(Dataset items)
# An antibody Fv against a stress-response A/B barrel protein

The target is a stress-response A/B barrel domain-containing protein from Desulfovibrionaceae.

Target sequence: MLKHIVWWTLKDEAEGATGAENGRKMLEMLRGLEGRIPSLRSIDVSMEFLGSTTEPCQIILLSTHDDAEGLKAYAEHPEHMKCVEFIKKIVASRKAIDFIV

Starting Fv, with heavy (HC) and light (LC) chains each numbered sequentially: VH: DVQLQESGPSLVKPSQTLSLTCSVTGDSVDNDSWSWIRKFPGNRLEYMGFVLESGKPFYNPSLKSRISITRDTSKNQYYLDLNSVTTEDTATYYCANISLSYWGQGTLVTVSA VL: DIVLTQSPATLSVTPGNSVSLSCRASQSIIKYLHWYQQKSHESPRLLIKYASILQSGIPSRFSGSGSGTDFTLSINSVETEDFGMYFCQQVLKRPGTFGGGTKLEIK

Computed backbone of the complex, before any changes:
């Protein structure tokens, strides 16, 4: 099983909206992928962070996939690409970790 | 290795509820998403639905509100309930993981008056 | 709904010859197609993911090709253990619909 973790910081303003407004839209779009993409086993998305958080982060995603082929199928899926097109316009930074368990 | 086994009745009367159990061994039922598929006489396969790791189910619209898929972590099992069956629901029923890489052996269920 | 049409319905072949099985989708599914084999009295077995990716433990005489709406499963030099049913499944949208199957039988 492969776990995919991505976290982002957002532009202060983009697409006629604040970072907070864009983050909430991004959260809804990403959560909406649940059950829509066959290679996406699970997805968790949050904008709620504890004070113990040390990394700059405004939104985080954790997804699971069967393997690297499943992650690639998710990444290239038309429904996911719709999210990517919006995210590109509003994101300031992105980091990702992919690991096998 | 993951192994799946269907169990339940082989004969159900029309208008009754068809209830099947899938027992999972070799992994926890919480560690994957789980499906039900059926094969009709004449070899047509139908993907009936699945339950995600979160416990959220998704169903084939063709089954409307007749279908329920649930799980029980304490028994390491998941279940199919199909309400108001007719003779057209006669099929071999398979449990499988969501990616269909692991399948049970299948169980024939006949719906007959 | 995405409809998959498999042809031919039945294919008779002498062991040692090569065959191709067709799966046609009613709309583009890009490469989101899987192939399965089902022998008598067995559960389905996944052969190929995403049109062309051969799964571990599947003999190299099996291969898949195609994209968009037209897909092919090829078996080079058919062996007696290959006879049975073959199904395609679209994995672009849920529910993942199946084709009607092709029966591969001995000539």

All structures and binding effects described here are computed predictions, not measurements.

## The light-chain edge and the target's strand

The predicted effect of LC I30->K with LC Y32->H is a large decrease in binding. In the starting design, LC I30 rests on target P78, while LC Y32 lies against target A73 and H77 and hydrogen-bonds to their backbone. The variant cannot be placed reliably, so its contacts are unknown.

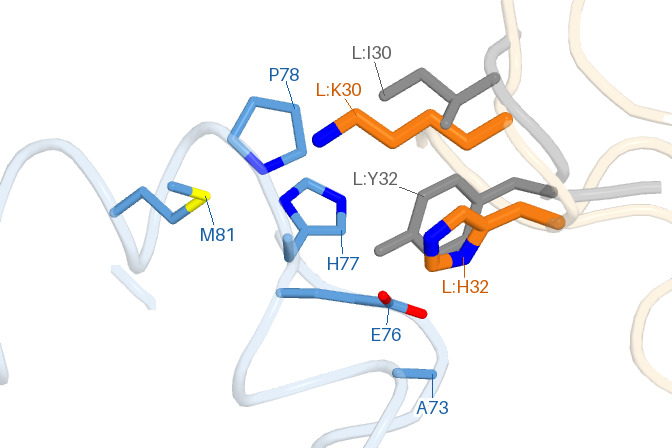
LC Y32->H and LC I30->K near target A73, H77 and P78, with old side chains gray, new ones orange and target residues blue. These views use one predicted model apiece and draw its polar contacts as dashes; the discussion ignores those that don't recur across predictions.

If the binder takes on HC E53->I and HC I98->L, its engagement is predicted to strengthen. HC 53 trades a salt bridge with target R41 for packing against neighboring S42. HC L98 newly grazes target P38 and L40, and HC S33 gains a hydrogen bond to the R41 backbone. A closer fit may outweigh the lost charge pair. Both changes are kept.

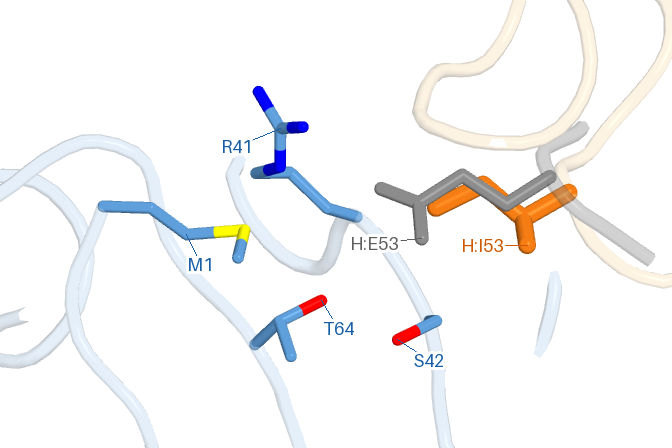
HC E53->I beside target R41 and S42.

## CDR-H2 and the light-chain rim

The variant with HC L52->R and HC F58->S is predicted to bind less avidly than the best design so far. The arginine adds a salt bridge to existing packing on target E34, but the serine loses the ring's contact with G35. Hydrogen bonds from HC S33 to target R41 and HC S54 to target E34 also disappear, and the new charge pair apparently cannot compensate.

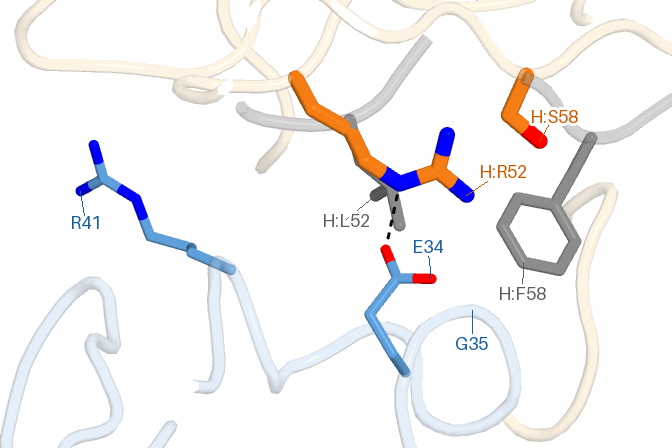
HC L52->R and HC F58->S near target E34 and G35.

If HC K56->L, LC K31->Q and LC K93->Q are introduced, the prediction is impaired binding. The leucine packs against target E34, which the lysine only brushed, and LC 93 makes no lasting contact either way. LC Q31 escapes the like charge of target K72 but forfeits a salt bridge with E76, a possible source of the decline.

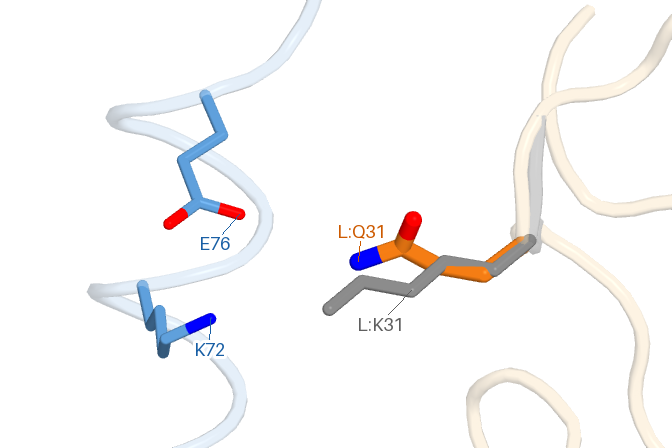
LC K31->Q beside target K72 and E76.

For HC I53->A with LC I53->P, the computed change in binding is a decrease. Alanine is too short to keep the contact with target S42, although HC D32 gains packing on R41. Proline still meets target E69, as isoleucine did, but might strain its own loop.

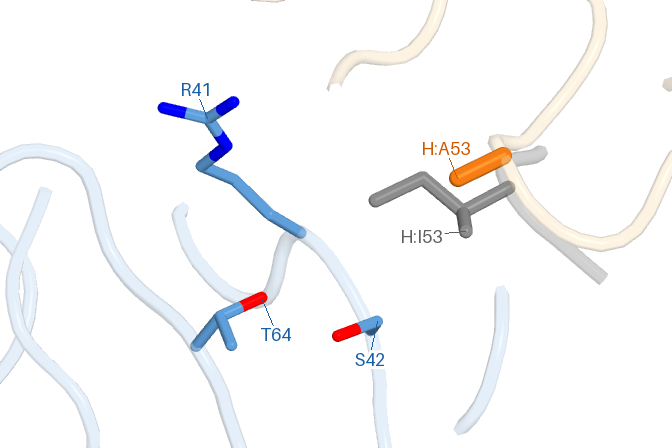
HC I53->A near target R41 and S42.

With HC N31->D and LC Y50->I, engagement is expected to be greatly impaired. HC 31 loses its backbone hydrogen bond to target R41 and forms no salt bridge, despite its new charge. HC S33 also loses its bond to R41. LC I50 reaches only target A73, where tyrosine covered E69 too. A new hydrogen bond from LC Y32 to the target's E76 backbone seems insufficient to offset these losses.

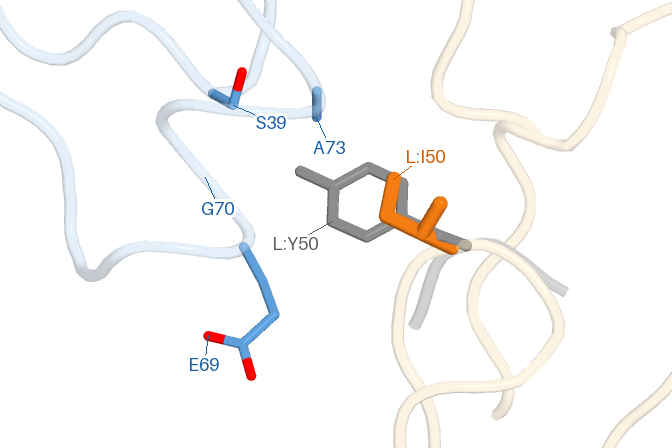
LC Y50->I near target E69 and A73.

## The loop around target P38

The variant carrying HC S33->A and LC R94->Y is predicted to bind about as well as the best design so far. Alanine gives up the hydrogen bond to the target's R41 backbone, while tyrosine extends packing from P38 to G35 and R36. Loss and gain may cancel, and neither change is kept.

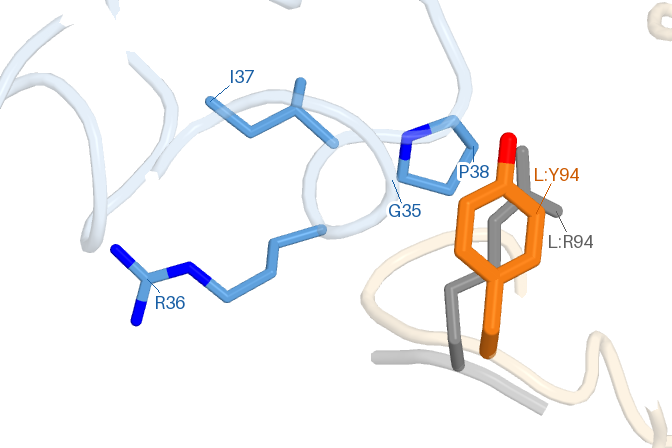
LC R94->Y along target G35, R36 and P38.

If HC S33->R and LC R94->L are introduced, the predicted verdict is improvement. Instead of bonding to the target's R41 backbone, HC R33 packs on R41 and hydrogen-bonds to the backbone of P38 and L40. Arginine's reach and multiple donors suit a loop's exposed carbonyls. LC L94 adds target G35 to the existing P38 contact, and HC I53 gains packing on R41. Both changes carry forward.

Task description
What to print is the stretch of entries from the line with "## CDR-H2 and the light-chain rim" up to and including the line with "HC L52->R and HC F58->S near". Please print it exactly and leave out the pictures.

Response box
## CDR-H2 and the light-chain rim

The variant with HC L52->R and HC F58->S is predicted to bind less avidly than the best design so far. The arginine adds a salt bridge to existing packing on target E34, but the serine loses the ring's contact with G35. Hydrogen bonds from HC S33 to target R41 and HC S54 to target E34 also disappear, and the new charge pair apparently cannot compensate.

HC L52->R and HC F58->S near target E34 and G35.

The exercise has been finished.